→ **Work item**
Copy only the lines from the one with "Structural biologist: Predicted" through the end of the records, exactly as they stand. No pictures belong in the copy.

[Start of section]

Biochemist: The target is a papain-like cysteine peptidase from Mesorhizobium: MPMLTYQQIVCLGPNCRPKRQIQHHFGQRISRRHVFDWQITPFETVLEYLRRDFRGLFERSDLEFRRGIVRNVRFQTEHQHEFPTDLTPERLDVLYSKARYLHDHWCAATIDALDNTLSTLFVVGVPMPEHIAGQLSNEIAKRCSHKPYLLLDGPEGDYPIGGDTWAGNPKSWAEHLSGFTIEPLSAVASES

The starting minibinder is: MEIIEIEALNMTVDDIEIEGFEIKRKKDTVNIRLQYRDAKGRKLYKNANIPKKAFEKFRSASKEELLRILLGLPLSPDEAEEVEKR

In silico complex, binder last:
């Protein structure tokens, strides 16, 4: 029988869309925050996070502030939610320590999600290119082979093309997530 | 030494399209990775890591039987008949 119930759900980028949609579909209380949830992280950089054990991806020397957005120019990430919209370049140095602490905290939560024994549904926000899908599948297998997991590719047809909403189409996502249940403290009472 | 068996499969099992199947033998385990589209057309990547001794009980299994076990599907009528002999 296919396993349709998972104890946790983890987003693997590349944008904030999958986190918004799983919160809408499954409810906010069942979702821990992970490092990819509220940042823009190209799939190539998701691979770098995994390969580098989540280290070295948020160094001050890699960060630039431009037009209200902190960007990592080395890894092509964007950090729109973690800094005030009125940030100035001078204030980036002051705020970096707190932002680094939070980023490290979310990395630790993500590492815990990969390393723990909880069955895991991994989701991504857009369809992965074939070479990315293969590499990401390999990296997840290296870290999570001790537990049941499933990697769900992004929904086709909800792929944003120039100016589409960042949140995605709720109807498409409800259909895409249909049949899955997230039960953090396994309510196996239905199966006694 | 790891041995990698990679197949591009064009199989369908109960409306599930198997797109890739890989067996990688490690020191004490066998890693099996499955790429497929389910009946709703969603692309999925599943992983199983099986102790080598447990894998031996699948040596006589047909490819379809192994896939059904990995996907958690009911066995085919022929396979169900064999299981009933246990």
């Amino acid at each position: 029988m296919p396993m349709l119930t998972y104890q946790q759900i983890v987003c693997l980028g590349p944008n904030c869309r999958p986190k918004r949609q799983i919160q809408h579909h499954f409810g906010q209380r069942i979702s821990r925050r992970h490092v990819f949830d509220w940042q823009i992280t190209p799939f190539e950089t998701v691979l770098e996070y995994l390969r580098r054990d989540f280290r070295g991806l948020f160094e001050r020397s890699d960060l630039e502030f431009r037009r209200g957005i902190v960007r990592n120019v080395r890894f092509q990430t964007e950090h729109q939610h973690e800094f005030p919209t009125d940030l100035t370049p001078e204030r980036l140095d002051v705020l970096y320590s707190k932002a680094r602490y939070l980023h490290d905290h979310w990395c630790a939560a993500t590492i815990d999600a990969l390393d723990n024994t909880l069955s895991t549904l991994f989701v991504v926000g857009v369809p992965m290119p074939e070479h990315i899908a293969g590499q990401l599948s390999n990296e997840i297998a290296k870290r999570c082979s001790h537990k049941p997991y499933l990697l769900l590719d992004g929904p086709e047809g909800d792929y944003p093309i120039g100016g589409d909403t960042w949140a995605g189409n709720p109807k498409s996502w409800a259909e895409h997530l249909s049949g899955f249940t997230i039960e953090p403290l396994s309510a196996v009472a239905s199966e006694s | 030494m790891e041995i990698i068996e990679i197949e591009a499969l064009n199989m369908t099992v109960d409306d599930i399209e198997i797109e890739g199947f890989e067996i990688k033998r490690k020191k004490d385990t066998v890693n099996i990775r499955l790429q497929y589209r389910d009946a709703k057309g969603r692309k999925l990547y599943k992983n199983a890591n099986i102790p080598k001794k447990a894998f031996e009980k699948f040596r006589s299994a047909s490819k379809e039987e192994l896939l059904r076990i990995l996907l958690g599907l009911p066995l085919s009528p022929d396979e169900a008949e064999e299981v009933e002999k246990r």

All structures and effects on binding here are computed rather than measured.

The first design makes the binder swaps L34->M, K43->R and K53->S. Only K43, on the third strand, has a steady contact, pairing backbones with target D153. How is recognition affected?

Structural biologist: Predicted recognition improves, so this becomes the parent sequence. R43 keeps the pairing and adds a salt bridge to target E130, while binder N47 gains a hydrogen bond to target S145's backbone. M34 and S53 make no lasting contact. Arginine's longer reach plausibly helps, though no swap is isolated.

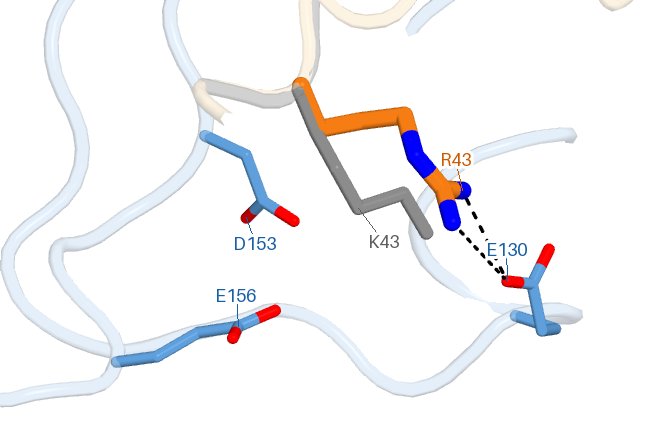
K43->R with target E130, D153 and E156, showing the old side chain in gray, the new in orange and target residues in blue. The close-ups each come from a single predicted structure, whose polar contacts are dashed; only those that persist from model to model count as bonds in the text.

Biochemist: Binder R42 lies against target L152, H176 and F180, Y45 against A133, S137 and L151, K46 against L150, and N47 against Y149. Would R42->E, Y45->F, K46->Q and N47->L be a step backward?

[End of section]

→ **Completed task**
Structural biologist: Predicted recognition improves, so this becomes the parent sequence. R43 keeps the pairing and adds a salt bridge to target E130, while binder N47 gains a hydrogen bond to target S145's backbone. M34 and S53 make no lasting contact. Arginine's longer reach plausibly helps, though no swap is isolated.

K43->R with target E130, D153 and E156, showing the old side chain in gray, the new in orange and target residues in blue. The close-ups each come from a single predicted structure, whose polar contacts are dashed; only those that persist from model to model count as bonds in the text.

Biochemist: Binder R42 lies against target L152, H176 and F180, Y45 against A133, S137 and L151, K46 against L150, and N47 against Y149. Would R42->E, Y45->F, K46->Q and N47->L be a step backward?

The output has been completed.